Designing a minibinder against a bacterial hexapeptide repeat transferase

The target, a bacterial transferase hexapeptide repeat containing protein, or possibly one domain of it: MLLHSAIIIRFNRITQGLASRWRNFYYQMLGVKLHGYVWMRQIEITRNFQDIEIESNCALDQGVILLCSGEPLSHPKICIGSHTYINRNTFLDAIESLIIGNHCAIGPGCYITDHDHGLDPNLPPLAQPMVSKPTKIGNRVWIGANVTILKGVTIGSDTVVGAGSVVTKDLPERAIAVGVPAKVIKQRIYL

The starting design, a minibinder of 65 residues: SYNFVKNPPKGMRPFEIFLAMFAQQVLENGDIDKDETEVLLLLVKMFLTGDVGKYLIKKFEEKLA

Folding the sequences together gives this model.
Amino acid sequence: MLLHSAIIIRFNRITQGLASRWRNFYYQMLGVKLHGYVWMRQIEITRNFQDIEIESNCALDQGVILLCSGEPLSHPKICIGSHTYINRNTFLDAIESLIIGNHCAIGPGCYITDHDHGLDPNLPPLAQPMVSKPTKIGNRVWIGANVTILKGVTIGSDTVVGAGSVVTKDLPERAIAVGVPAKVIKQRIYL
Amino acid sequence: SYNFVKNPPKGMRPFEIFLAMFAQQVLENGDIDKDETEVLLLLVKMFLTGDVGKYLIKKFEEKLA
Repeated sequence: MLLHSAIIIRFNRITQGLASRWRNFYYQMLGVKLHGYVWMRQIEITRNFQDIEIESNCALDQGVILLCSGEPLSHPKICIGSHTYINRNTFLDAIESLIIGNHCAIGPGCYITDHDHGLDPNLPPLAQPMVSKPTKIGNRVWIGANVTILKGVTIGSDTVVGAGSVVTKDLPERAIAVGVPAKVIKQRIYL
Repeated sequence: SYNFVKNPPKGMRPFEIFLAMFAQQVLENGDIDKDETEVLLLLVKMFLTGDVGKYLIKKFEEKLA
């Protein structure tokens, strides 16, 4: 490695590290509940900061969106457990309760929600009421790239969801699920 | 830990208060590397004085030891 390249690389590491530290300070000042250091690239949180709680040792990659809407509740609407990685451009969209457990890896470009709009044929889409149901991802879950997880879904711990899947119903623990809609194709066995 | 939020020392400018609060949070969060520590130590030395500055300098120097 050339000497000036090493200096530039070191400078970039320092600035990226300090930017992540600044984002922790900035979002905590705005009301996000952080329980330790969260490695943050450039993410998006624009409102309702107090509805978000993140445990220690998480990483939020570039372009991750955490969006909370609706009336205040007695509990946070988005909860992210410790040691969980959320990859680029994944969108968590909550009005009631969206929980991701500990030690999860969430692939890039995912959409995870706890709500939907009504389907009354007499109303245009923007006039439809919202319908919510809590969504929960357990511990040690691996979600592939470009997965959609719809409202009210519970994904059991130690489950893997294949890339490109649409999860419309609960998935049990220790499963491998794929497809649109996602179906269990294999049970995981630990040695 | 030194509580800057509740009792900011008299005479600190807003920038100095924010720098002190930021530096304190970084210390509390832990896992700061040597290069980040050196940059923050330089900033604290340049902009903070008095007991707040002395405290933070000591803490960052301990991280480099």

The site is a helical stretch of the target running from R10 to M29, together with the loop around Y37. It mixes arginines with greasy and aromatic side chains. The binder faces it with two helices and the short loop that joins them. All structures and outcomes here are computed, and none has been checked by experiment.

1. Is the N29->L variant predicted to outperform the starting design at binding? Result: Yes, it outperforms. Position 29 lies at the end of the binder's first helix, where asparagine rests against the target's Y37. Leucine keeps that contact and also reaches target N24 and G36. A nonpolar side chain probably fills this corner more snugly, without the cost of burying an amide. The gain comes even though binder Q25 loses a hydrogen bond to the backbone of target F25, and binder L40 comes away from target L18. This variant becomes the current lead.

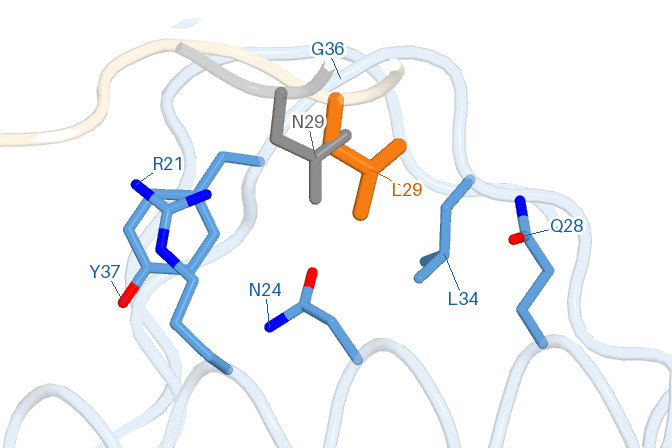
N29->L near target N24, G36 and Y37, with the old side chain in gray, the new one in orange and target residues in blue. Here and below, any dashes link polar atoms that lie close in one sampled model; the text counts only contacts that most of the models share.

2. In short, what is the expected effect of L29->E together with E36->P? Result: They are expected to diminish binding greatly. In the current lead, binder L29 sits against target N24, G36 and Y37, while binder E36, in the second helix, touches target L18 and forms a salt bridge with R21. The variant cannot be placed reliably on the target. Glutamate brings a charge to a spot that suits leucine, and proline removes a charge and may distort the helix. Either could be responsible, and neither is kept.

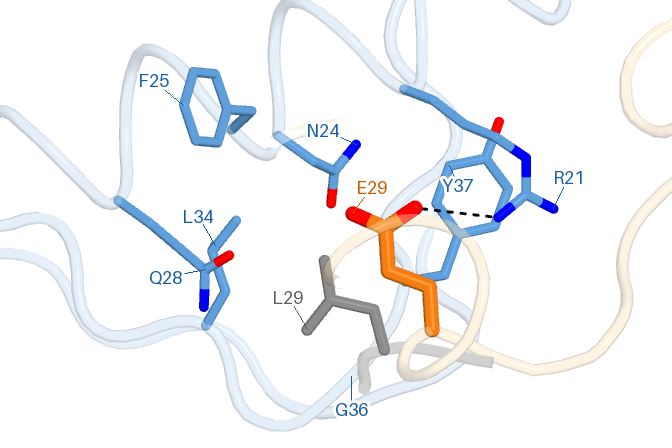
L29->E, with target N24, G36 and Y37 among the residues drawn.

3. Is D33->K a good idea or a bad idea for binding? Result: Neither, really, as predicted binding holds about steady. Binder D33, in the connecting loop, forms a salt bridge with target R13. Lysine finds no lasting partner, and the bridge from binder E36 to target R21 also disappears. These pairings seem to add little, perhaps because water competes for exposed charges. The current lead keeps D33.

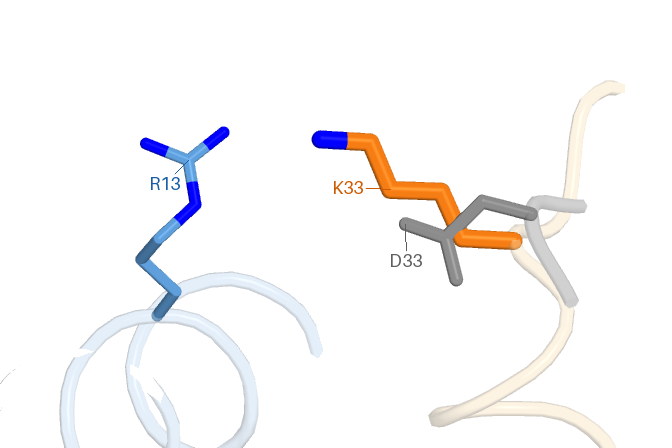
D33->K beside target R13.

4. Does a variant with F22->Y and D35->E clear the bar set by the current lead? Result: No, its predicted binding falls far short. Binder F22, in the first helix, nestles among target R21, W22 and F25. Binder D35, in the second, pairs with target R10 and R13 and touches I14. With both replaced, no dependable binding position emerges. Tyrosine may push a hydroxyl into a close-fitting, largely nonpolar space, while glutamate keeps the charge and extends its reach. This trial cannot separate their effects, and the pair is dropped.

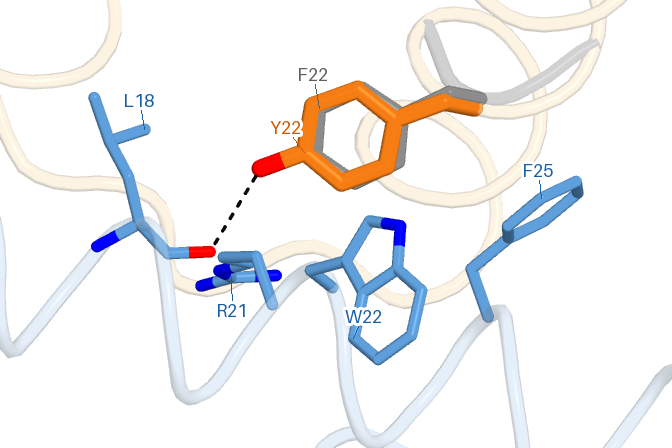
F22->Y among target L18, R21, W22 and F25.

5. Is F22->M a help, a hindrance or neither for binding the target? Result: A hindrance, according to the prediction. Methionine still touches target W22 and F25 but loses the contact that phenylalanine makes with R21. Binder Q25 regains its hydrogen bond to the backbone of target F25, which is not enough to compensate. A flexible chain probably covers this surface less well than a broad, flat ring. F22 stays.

────────────────

[WHAT YOU WILL DO]
The lines above that hold the word "from" are the ones to copy.

[SOLUTION FOR THIS EXERCISE]
The site is a helical stretch of the target running from R10 to M29, together with the loop around Y37. It mixes arginines with greasy and aromatic side chains. The binder faces it with two helices and the short loop that joins them. All structures and outcomes here are computed, and none has been checked by experiment.
1. Is the N29->L variant predicted to outperform the starting design at binding? Result: Yes, it outperforms. Position 29 lies at the end of the binder's first helix, where asparagine rests against the target's Y37. Leucine keeps that contact and also reaches target N24 and G36. A nonpolar side chain probably fills this corner more snugly, without the cost of burying an amide. The gain comes even though binder Q25 loses a hydrogen bond to the backbone of target F25, and binder L40 comes away from target L18. This variant becomes the current lead.
3. Is D33->K a good idea or a bad idea for binding? Result: Neither, really, as predicted binding holds about steady. Binder D33, in the connecting loop, forms a salt bridge with target R13. Lysine finds no lasting partner, and the bridge from binder E36 to target R21 also disappears. These pairings seem to add little, perhaps because water competes for exposed charges. The current lead keeps D33.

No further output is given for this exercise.